> [SOURCE DATA]:
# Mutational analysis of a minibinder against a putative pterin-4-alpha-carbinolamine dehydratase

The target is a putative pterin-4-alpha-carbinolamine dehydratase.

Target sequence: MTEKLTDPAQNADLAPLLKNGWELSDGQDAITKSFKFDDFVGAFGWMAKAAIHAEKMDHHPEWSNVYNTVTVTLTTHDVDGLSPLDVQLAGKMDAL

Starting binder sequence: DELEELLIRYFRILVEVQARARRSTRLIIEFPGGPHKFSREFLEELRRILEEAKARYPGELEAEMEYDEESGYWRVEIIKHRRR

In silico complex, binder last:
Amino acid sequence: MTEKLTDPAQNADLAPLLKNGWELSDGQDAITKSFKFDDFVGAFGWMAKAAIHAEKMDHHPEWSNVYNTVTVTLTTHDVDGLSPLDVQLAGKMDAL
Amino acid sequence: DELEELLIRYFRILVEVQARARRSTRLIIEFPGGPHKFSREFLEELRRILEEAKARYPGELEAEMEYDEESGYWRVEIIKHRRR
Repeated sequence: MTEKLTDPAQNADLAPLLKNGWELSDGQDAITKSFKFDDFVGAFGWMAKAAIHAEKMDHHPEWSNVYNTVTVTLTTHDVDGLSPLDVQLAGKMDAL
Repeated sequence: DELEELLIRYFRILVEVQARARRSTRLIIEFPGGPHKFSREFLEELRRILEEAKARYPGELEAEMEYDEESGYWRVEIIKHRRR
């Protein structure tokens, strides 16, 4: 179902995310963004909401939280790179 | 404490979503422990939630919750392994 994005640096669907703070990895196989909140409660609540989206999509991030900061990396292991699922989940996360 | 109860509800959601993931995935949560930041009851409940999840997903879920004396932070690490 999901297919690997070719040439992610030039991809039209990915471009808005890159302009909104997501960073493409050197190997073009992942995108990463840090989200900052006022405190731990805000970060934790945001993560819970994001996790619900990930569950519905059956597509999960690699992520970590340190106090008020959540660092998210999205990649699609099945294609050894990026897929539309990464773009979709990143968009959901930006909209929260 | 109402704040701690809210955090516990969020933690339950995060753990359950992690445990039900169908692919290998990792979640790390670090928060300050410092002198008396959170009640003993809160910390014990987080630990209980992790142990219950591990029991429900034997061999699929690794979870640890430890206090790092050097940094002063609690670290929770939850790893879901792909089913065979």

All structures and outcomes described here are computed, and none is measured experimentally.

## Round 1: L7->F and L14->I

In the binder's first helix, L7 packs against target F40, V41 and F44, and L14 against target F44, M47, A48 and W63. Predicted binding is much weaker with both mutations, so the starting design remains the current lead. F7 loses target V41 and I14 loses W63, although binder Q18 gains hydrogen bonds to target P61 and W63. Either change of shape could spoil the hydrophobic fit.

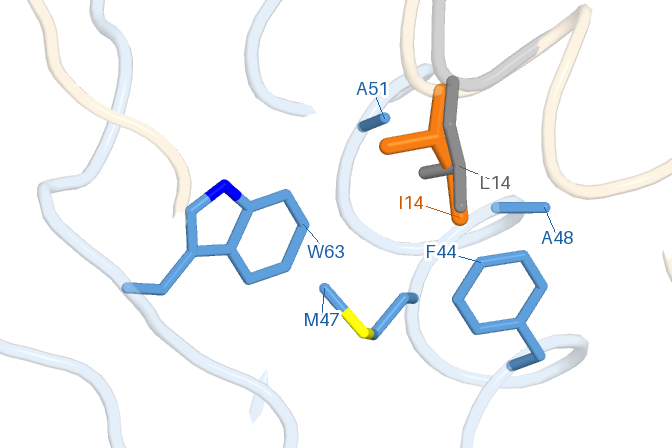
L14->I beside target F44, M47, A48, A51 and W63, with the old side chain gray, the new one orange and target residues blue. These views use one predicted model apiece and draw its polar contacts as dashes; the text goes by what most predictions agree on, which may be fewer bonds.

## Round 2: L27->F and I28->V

> [WORK REQUIRED]: Gather up, from the records above, each line where the word "carbinolamine" appears.

> [ANSWER SECTION]:
# Mutational analysis of a minibinder against a putative pterin-4-alpha-carbinolamine dehydratase
The target is a putative pterin-4-alpha-carbinolamine dehydratase.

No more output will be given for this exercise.